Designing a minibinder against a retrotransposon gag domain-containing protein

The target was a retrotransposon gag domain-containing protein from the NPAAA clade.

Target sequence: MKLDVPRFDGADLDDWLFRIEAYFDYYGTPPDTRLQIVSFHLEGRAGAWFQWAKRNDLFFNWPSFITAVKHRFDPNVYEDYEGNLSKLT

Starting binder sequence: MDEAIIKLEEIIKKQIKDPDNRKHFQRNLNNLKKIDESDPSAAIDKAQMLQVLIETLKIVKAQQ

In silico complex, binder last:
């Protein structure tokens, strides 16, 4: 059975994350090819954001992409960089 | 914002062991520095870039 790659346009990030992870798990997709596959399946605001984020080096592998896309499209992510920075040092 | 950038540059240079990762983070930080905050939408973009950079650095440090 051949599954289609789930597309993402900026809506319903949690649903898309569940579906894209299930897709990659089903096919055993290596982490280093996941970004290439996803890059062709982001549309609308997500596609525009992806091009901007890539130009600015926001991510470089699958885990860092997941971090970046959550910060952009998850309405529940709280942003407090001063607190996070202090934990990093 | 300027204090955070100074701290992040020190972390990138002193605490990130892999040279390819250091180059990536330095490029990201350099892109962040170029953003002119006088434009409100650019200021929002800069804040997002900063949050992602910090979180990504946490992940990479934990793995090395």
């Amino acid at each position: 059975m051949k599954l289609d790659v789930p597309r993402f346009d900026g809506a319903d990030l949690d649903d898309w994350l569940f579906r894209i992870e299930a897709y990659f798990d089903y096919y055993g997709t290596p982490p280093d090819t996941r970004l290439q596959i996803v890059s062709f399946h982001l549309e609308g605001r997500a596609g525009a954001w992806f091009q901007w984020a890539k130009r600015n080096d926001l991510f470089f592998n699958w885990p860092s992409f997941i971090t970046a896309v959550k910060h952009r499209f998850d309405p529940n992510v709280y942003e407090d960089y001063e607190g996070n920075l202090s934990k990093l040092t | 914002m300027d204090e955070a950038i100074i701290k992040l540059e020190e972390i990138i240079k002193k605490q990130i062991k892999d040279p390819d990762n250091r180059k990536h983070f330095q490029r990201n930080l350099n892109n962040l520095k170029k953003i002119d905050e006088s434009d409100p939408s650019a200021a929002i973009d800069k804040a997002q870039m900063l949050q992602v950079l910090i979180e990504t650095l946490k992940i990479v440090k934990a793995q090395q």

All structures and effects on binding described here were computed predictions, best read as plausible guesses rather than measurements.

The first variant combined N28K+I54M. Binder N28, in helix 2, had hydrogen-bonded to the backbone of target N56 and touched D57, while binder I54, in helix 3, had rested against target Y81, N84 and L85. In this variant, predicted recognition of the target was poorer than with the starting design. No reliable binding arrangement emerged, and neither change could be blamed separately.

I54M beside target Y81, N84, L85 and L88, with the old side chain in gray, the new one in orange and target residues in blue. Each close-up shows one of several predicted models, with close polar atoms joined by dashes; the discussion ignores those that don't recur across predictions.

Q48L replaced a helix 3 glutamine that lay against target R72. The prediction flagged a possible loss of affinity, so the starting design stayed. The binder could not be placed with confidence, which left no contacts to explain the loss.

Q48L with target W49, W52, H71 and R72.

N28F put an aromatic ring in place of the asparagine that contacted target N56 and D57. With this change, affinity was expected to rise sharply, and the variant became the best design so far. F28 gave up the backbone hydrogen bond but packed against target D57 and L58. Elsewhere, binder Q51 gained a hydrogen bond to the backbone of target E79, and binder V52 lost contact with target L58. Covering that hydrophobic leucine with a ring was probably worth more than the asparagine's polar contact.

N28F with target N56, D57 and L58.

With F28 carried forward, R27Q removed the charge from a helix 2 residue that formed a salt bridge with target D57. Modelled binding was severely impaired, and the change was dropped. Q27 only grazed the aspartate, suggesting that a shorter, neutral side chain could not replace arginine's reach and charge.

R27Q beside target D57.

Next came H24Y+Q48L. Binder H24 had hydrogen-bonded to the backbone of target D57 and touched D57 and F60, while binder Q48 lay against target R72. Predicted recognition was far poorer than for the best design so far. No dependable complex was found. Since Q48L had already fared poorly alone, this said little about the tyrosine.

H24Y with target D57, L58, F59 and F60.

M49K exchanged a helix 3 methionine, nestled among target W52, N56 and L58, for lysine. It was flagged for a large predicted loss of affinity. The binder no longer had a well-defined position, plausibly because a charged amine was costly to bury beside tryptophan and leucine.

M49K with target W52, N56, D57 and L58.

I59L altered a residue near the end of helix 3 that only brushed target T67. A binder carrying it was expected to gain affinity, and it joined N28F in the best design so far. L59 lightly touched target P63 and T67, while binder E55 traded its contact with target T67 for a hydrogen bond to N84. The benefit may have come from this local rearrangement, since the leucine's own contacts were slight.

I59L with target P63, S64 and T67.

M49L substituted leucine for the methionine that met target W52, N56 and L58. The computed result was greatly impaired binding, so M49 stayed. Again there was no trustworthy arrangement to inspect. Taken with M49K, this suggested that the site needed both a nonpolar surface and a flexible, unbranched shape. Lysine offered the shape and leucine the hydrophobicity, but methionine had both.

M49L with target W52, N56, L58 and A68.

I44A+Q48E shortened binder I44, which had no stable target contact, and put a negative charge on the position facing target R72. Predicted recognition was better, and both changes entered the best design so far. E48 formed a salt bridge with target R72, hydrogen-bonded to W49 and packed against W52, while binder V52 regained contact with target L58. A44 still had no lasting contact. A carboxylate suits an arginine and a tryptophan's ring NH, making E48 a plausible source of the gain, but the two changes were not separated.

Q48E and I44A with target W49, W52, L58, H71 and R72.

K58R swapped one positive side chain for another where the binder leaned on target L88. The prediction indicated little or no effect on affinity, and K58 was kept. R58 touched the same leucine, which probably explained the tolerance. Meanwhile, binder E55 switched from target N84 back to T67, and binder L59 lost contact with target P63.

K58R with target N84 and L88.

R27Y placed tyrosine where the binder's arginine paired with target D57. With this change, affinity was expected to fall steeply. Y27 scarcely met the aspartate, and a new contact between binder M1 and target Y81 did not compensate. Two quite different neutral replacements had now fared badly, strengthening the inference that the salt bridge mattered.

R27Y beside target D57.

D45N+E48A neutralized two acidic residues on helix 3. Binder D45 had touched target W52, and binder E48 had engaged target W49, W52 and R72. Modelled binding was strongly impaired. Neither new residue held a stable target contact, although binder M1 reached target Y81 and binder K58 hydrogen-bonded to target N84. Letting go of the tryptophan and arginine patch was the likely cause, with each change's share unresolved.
****************************************
**EXERCISE DESCRIPTION**
If a line in the data above includes the string "retrotransposon", copy it.

**WRITTEN ANSWER**
Designing a minibinder against a retrotransposon gag domain-containing protein
The target was a retrotransposon gag domain-containing protein from the NPAAA clade.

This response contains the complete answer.